[Extracted data entries]

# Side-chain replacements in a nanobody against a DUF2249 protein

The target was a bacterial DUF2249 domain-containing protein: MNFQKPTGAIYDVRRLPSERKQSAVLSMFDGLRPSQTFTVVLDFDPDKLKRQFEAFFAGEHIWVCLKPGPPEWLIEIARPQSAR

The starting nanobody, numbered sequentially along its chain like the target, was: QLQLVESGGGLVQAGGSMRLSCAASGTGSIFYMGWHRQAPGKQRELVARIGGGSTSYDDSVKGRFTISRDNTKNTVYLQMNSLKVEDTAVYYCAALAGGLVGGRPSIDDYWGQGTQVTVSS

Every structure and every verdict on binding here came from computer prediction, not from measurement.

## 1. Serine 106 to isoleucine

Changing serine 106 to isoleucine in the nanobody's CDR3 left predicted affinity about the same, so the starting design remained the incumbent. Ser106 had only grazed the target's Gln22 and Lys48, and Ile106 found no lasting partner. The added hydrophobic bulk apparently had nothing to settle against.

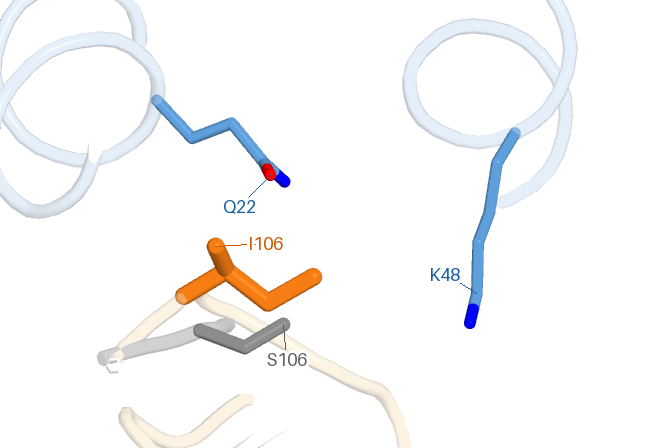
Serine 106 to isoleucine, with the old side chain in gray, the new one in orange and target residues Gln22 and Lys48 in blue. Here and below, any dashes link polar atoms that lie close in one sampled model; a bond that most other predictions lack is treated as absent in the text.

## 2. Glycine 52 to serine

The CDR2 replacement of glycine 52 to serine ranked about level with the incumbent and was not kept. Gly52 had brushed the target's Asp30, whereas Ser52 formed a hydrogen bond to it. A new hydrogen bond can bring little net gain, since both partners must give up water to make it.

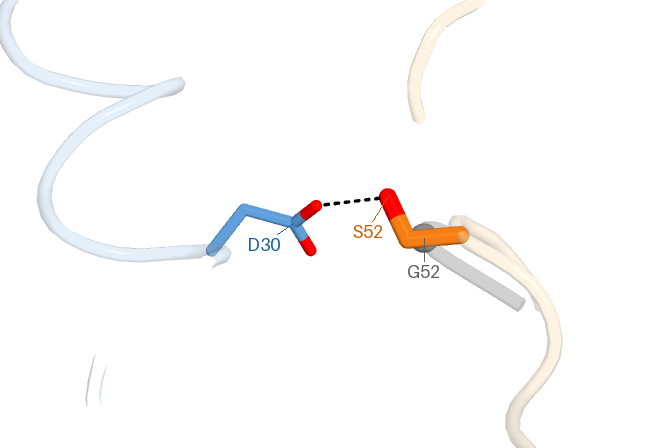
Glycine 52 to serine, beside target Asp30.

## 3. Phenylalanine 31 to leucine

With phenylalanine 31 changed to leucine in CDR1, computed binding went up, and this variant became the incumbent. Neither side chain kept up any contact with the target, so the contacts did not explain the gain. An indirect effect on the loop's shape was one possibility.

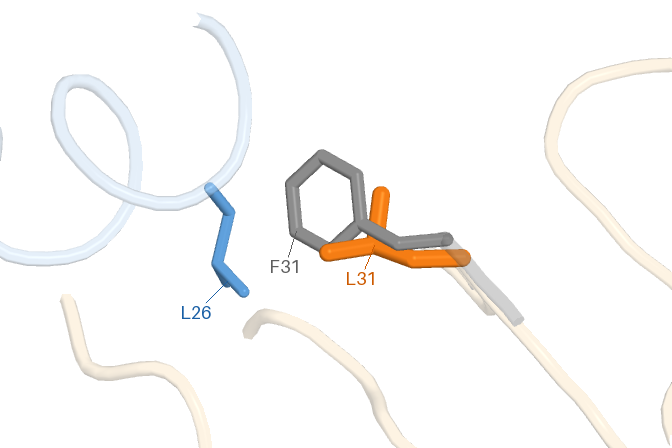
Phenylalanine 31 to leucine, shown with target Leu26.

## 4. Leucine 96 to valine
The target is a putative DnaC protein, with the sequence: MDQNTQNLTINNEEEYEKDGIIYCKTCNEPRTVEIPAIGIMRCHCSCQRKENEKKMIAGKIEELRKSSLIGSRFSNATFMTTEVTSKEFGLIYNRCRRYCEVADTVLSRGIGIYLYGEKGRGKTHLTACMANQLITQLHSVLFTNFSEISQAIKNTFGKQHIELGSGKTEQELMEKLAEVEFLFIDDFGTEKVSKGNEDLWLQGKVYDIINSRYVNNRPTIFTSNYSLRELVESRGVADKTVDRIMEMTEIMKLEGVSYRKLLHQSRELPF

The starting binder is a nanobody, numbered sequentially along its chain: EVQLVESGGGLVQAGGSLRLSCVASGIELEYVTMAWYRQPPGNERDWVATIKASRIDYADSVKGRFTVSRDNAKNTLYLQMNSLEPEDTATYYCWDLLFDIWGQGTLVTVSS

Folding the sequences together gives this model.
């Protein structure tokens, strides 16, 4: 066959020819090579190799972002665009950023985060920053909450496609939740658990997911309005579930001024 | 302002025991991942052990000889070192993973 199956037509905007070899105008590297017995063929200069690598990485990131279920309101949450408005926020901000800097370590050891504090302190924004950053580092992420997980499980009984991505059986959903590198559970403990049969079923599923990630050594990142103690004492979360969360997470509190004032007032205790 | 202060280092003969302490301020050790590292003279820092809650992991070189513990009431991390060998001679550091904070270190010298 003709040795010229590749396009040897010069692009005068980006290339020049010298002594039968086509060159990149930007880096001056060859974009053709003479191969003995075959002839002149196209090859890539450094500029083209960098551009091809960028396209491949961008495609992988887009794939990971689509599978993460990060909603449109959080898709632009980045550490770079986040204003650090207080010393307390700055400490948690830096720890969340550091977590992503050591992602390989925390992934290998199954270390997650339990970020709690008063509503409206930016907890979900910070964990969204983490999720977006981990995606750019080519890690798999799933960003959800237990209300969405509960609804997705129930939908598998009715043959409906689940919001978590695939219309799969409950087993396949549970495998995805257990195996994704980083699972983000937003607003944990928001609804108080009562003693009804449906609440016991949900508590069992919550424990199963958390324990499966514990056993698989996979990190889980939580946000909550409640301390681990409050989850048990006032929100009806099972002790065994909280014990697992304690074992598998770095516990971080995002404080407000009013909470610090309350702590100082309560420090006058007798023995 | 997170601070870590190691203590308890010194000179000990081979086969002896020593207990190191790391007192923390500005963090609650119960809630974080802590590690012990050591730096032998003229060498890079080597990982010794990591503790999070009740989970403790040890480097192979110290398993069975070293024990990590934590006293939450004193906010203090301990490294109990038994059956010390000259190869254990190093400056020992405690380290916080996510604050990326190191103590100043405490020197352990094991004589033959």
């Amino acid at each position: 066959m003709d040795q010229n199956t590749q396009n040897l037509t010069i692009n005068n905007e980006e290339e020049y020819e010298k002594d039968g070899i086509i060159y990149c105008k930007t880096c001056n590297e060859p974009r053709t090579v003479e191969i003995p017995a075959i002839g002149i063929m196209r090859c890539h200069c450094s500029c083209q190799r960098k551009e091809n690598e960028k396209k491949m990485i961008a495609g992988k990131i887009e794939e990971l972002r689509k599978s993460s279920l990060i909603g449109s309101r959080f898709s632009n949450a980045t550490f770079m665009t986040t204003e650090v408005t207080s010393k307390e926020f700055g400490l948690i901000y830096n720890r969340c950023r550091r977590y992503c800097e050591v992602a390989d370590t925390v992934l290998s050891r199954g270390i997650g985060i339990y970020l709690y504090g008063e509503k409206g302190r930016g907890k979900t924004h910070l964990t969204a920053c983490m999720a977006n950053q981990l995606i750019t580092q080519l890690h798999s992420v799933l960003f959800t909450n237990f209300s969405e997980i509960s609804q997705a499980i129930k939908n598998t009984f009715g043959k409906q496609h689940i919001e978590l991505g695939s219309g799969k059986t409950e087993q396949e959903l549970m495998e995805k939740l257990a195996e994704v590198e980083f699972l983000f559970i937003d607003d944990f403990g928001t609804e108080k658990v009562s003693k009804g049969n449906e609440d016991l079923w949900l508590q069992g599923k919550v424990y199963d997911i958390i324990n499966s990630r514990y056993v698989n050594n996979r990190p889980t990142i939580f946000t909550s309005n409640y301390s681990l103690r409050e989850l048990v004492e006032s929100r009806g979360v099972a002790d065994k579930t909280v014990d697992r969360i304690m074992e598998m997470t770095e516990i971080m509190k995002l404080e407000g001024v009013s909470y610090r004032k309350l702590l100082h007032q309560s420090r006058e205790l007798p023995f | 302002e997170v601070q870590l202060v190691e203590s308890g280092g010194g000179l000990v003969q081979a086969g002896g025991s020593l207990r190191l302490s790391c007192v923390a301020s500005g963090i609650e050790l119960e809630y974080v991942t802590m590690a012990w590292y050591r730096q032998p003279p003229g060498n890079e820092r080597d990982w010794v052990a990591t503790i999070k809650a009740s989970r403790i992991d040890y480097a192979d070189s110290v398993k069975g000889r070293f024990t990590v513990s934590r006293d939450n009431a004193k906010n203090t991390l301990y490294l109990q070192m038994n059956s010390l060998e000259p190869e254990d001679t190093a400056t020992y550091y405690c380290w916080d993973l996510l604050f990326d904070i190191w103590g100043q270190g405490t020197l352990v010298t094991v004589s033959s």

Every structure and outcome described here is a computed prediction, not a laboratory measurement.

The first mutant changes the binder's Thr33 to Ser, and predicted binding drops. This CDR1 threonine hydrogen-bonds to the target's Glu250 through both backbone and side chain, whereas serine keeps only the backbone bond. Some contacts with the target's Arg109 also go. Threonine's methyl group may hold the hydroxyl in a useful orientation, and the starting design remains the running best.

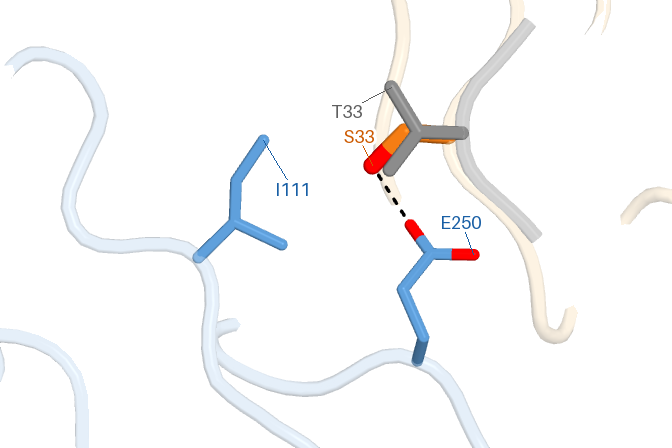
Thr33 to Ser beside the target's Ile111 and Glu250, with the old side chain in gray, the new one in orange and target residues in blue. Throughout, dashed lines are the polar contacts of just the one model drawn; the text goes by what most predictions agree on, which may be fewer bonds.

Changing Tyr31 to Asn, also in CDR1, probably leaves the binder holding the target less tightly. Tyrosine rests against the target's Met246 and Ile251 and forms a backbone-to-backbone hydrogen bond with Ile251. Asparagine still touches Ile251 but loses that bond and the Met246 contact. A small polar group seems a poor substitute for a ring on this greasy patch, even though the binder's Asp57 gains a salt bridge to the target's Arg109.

## TASK BRIEF
Filter the entries above and return only the lines holding "beside".

## EXERCISE RESULT
Glycine 52 to serine, beside target Asp30.
Thr33 to Ser beside the target's Ile111 and Glu250, with the old side chain in gray, the new one in orange and target residues in blue. Throughout, dashed lines are the polar contacts of just the one model drawn; the text goes by what most predictions agree on, which may be fewer bonds.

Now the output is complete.